Seasons Change

lately, i’ve been sitting with this quiet realization that i don’t think i fully understood before… God is in every season. not just the ones that feel light and full and easy to recognize as “good,” but the ones that feel slow, hidden, painful, and unfamiliar too. the ones that don’t look like what i expected and don’t feel like what i was used to. the ones where everything feels quieter than before, and i’m left wondering why things don’t feel the same.

i think for a long time, i connected God’s presence to how a season felt. if things felt clear, peaceful, and full of life, then i assumed God was near, speaking, moving. but when things started to feel uncertain, when prayers felt quieter, when life didn’t feel as full or as obvious… i didn’t always say it out loud, but part of me wondered if something had shifted between me and Him. like maybe i had done something wrong, or maybe i wasn’t hearing Him the way i used to.

but i’m starting to realize that God doesn’t rotate in and out of my life depending on how i feel. He doesn’t come closer in the good seasons and disappear in the hard ones. He is constant. steady. present. the same God who met me in joy is the same God sitting with me in uncertainty. the same God who spoke clearly in one season is still speaking now… even if i’m learning how to hear Him differently. and if i’m being honest, i don’t think the hardest part of this season is that God feels distant. i think the hardest part is that things have changed… and i didn’t want them to. there were parts of my last season that i loved, parts that felt safe and familiar and full. i got comfortable there. i built expectations there. i quietly assumed it would last longer than it did.

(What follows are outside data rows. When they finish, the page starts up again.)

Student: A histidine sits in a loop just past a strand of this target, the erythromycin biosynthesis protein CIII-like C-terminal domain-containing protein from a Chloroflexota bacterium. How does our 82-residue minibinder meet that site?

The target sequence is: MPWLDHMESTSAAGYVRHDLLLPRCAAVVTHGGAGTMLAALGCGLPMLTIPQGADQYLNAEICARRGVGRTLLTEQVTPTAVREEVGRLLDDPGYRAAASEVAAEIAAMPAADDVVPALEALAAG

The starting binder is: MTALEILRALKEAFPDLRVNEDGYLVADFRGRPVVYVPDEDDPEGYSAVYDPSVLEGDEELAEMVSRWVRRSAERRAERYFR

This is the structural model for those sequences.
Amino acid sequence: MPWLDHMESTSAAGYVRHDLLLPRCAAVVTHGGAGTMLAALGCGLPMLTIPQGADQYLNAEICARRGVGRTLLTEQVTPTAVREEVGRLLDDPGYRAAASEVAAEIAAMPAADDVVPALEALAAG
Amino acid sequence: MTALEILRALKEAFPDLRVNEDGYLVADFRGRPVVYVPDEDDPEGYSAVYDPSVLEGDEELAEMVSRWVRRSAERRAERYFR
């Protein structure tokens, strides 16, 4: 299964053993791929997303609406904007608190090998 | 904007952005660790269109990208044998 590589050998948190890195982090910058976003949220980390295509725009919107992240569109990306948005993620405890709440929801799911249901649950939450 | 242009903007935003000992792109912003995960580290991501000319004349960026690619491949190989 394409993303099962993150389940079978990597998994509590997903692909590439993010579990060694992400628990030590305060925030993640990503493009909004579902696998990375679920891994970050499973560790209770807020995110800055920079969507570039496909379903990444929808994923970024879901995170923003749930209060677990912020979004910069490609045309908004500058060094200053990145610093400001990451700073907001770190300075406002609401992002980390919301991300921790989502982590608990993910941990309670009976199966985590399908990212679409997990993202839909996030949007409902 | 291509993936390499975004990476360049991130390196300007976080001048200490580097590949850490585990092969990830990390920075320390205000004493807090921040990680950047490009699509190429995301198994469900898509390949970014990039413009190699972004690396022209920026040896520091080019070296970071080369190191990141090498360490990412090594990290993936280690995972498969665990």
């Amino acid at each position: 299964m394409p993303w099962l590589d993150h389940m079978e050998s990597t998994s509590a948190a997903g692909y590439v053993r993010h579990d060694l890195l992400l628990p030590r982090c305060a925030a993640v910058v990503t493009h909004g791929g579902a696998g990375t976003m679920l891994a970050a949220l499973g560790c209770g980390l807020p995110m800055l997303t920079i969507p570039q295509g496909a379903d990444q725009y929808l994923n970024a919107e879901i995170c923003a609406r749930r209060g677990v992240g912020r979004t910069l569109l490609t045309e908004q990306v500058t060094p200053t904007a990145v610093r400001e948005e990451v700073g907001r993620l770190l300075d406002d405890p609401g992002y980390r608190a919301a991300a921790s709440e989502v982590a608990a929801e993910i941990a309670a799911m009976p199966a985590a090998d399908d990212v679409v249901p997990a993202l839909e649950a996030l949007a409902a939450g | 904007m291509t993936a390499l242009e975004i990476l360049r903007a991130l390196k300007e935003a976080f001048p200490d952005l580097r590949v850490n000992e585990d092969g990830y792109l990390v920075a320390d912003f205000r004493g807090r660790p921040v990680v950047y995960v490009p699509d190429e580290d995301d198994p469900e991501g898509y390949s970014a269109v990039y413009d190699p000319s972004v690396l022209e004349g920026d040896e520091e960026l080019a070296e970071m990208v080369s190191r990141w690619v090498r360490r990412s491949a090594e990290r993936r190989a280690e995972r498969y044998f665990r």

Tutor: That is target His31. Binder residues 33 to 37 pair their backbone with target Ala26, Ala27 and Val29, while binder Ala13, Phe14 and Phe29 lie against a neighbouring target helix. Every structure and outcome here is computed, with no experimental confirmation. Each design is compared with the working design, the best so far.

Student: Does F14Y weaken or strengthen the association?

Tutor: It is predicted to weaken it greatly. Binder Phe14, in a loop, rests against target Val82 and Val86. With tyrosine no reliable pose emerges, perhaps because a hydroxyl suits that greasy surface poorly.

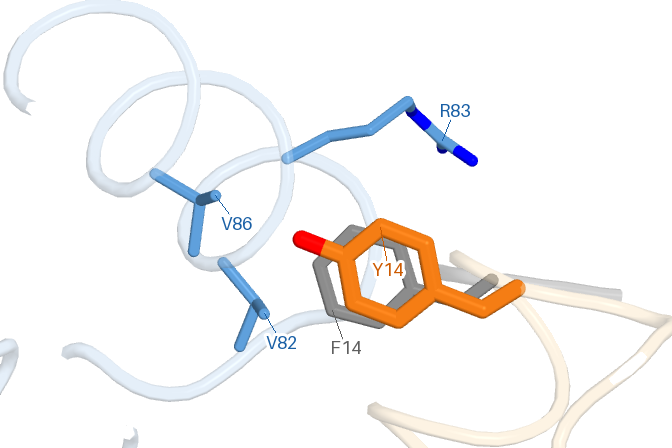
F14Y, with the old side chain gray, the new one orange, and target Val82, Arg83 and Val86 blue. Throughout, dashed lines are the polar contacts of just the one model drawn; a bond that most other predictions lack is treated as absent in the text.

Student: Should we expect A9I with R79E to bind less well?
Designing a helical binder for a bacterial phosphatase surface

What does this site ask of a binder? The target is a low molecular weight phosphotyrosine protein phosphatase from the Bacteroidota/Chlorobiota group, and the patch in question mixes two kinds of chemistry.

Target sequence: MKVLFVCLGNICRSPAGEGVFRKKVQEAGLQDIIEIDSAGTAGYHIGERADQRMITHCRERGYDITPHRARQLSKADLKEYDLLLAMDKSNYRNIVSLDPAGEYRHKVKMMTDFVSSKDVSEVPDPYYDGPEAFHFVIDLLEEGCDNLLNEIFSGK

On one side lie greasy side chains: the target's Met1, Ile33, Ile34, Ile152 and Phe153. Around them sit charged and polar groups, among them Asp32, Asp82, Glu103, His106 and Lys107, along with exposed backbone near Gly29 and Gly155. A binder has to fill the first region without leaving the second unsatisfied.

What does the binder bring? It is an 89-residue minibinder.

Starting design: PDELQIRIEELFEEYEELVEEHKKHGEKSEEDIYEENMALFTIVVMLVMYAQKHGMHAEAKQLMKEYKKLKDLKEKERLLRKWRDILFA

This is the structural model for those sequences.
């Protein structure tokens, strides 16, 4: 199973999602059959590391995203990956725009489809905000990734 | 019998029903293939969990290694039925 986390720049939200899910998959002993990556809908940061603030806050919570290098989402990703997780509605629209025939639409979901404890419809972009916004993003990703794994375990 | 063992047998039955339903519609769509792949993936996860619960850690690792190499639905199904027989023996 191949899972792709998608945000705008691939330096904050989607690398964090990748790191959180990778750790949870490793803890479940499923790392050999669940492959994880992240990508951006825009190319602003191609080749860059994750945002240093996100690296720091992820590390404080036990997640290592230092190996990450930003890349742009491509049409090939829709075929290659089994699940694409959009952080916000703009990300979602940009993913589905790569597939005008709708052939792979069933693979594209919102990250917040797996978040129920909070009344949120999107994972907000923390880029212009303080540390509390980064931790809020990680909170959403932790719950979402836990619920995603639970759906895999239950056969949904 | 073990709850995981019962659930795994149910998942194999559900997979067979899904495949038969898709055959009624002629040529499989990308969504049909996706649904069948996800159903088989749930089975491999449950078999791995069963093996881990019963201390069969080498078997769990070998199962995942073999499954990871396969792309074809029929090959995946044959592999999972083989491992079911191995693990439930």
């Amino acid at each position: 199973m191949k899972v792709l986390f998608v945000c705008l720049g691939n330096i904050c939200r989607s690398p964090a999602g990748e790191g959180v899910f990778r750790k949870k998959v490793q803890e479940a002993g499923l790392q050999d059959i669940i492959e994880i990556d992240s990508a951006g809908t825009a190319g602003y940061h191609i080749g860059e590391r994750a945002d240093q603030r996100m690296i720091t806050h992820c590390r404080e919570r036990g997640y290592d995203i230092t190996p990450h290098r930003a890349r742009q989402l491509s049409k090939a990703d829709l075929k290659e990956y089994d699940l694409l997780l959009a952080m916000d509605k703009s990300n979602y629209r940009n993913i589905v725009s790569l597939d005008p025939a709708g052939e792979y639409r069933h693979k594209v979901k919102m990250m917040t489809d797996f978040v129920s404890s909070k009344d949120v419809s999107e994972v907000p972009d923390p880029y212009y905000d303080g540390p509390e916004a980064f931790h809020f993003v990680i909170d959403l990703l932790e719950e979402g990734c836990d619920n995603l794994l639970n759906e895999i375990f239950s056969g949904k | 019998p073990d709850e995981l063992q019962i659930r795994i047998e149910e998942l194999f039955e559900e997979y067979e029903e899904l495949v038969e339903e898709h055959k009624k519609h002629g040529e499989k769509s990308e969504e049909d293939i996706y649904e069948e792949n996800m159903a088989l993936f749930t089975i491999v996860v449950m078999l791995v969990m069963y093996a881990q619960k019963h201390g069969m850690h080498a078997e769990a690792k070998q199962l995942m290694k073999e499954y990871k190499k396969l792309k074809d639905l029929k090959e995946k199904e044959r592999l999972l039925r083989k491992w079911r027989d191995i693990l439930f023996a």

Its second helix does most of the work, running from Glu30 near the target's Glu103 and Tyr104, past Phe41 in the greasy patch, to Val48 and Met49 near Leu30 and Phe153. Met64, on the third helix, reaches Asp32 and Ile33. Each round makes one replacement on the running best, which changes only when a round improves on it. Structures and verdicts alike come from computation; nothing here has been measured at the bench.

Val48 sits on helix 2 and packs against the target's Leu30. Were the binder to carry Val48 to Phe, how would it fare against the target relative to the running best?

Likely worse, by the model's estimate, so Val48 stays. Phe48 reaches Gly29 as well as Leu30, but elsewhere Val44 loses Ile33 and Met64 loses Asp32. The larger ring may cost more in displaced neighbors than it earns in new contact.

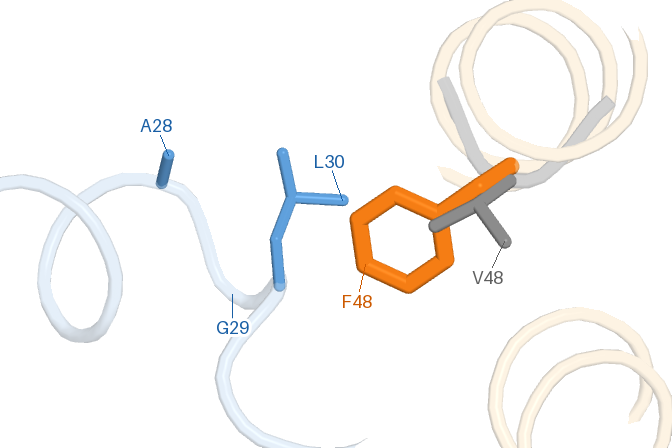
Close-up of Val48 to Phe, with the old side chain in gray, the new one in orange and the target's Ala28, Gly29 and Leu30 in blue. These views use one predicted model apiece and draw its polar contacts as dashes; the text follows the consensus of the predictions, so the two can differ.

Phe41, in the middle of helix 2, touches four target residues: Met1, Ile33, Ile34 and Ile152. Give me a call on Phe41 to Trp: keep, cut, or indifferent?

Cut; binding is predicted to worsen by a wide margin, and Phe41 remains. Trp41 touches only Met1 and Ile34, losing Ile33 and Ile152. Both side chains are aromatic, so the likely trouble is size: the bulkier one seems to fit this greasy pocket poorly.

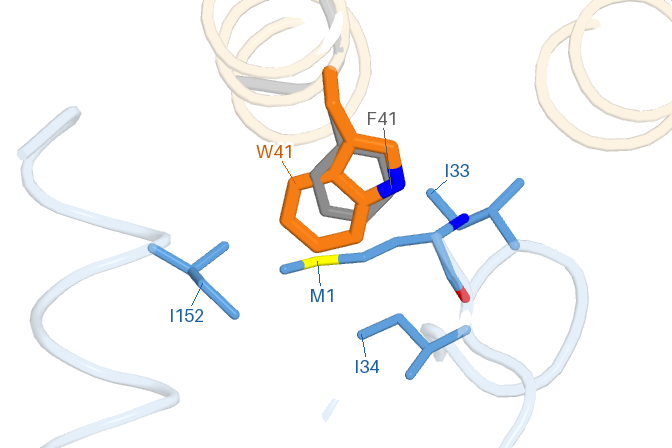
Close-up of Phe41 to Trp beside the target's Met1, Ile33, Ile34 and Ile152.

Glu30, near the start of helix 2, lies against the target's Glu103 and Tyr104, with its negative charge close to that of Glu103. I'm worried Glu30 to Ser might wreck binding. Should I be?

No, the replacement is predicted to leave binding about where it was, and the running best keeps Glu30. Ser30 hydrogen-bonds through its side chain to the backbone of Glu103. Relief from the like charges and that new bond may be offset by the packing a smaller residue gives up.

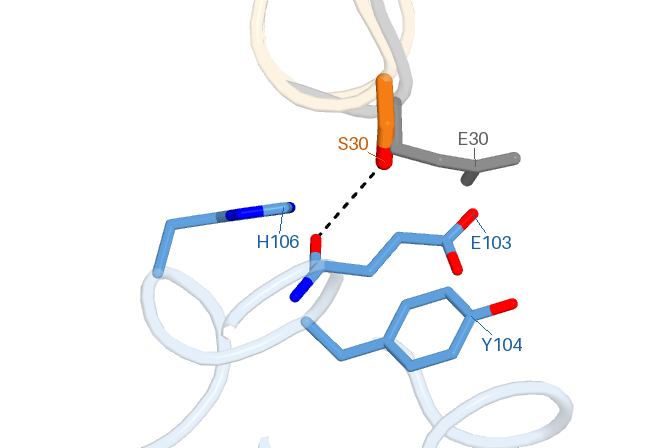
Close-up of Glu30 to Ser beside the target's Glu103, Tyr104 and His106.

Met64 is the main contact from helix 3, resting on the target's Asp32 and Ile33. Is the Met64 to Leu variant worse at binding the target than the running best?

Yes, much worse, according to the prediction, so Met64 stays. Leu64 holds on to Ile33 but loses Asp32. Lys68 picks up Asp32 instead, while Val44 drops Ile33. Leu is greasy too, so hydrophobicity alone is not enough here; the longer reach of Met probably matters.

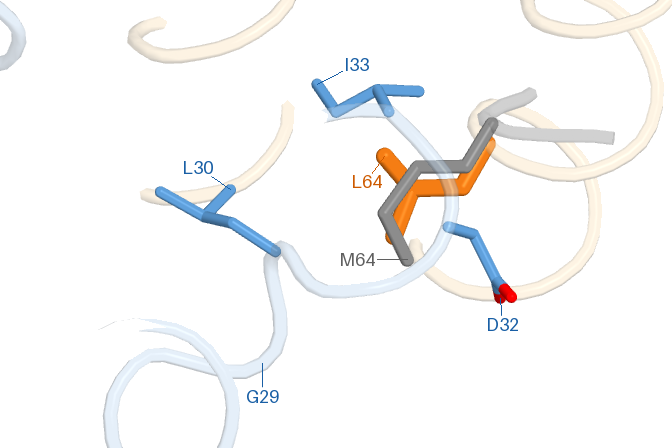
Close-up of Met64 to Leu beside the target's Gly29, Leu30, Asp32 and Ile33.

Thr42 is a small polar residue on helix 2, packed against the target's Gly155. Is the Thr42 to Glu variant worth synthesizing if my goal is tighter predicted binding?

so when things started shifting, i didn’t fully let go. i told myself i was “adjusting,” but really… i was holding on. holding on to what used to feel right, hoping it would somehow feel that way again. but it hasn’t. and that’s been confusing. because i’ve found myself asking, “why does this feel so off?” “why doesn’t this feel like it used to?” and “why does something that once felt so life-giving now feel so heavy?” and i’m starting to see that maybe the discomfort isn’t because God is absent. maybe it’s because i’ve been trying to stay in a season He already completed. maybe i’ve been holding onto something that was only meant for a specific time, and now that time has passed… but i haven’t fully accepted it yet.

it’s like being dressed for summer when it’s clearly winter now. standing there in what used to feel right, but now it just feels out of place. and instead of adjusting, instead of putting on what this new season requires, i’ve been standing there frustrated, wondering why it doesn’t feel good anymore, wondering why i feel uncomfortable in something that once fit so naturally and i think deep down, i’ve known. i’ve felt the shift. i’ve sensed that something is different. but acknowledging it means letting go, and letting go is hard when something meant so much to you. it’s hard to release what once felt like home. it’s hard to trust that just because something ended doesn’t mean something is wrong.

but i’m learning that seasons changing doesn’t mean God changed. it doesn’t mean He left. it doesn’t mean He stopped being good or stopped being present. it means He’s moving. it means He’s inviting me deeper, even if that deeper place feels unfamiliar at first and maybe the tension i feel, the discomfort, the stretching… maybe it’s not something to run from. maybe it’s an invitation to realign. not to strive, not to panic, not to try to force things back together, but to surrender. to loosen my grip on what was and trust Him with what is.

Ecclesiastes says there is a time for everything, and i think i’m finally starting to understand what that really means. it means some things are only meant for a season. it means what once felt natural might now require release. it means what once worked might now need to be surrendered. and that’s not failure. that’s movement. that’s God doing something new.

i’m also realizing that God is just as present in endings as He is in beginnings. i think i used to celebrate beginnings more because they felt exciting and full of promise, but endings… endings feel quieter, heavier, harder to understand. but that doesn’t mean God isn’t in them. it just means He’s revealing Himself in a different way.

i’m not losing God in this new season. i’m encountering Him differently. and if i’m honest, that still feels uncomfortable sometimes. it feels unfamiliar. it feels like learning how to walk with Him all over again. it feels like trusting without having everything explained to me.

but maybe that’s where deeper faith is formed. not in the seasons where everything makes sense, but in the ones where i have to trust who He is without needing to understand everything He’s doing. so if things feel different right now… if things feel like they’re shifting, closing, or stretching you in ways you didn’t expect, maybe it’s not absence. maybe it’s transition. maybe it’s God gently reminding you that He hasn’t left, He’s just leading you somewhere new.

and i’m learning that i have a choice in how i respond. i can resist it, hold onto what was, and stay uncomfortable… or i can trust Him enough to adjust. to release. to follow Him into what He’s doing now, even if it doesn’t look like what i thought it would. so maybe if it feels cold… it’s not because He’s gone. maybe it’s just time to recognize the season has changed. maybe it’s time to stop holding onto what no longer fits and start embracing what He’s inviting me into.

maybe it’s time to trust that He’s still here. still good. still present. still leading and maybe… it’s just time to put a jacket on.